Psicoanalíticamente el ‘ello’ tiene que ver con la conducta instintiva, lo pulsional, algo que existe atávicamente en nuestra conducta simplemente por pertenecer a la especie humana, el conjunto de deseos que están en nuestra naturaleza. Esto no está dentro del campo de nuestra subjetividad, es anterior a ella, no se puede construir, es marca de fábrica. El yo y el superyo sí se construyen; forman parte de nuestra subjetividad, tienen que ver con el desarrollo y la modulación de ese deseo que expresa el ello, la administración de esos deseos, la de la frustración si no son satisfechos (el yo) y los frenos inhibitorios (aquí está el superyo) que ponen límite al deseo controlándolo o incluso censurándolo.
Entre el sentimiento de pertenencia y la estructura yoica/superyoica se construye la identidad.
¿Pero entonces, solo estamos construidos desde el atavismo que representa el temperamento que nos impulsa a responder de manera particular antes los estímulos, simplemente como una respuesta desde adentro hacia afuera o hay algo más? Por supuesto que hay algo más, algo tan importante que puede formatearnos de tal manera que puede inclusive anular algunas de nuestras respuesta naturales. Esto tiene que ver con lo que el antropólogo Roger Bartra llama el exo-cerebro, y es nada menos que la cultura.
La cultura que nos es transmitida de manera imperceptible pero intensa por parte de nuestros criadores, sean o no nuestros progenitores. Ellos son los que nos muestran los límites al deseo, la ley, los que nos acompañan y nos generan nuestras primeras frustraciones y muchas otras sucesivas, nos producen los microtraumas que cumplen una función educativa, y también nos enseñan el afecto.
A la vez que establecen un vínculo con nosotros, nos muestran modelos vinculares con los otros integrantes de la comunidad que quedan registrados en nuestra subjetividad como significantes.
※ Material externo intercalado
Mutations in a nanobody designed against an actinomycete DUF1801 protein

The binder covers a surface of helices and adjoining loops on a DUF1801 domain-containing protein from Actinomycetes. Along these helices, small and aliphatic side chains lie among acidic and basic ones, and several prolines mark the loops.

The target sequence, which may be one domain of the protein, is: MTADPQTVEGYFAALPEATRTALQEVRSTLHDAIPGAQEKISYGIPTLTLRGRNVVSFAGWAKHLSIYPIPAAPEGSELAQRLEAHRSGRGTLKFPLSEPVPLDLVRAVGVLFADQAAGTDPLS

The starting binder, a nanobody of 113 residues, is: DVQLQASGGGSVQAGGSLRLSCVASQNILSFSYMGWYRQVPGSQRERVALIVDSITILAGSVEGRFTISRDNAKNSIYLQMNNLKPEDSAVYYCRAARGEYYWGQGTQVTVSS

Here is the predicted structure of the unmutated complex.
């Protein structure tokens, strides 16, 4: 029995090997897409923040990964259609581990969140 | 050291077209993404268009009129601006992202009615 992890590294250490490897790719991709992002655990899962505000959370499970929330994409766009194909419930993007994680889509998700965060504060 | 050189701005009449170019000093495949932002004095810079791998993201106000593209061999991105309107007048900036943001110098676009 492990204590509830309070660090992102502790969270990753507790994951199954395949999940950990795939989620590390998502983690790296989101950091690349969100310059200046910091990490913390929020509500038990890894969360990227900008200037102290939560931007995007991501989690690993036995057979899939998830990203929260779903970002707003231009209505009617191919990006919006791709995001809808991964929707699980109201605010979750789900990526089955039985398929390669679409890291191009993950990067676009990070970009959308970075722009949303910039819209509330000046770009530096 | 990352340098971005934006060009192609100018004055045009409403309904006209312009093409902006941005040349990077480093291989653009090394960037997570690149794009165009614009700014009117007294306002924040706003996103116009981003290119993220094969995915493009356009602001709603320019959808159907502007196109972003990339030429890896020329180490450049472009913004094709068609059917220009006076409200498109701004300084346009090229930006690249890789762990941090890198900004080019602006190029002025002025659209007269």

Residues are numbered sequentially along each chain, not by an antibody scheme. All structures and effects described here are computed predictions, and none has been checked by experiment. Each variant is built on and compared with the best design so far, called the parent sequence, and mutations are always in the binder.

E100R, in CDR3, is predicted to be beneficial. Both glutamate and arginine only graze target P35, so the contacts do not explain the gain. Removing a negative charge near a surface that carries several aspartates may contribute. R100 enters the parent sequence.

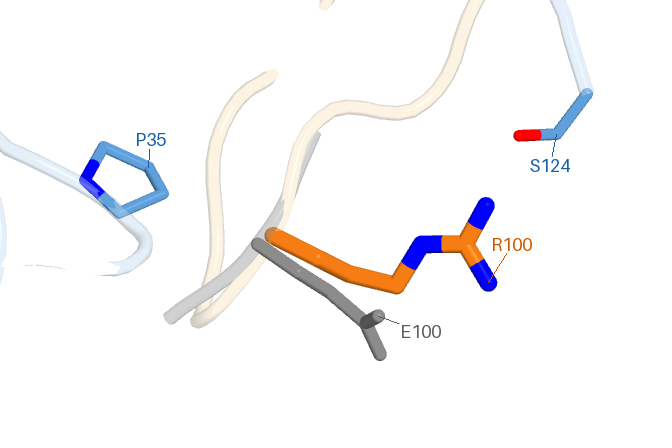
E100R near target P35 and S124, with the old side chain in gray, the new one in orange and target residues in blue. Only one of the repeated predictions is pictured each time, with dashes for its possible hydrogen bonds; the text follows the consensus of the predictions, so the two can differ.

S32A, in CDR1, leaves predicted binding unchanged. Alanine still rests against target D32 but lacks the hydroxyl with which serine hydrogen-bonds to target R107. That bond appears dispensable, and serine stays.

Estos significantes son nuestro arsenal simbólico para enfrentar la interacción con la realidad externa a nosotros, la realidad general a todos.
Cuando experimentamos una vivencia que no tiene significantes previos y ocupa todo nuestro espacio psíquico, esta experiencia que ingresa a nosotros desde la i-rrealidad, no tiene como ubicarse en nuestro archivo simbólico emocional y toma símbolos prestados; esto constituye el trauma. Pero eso será tema de otra columna.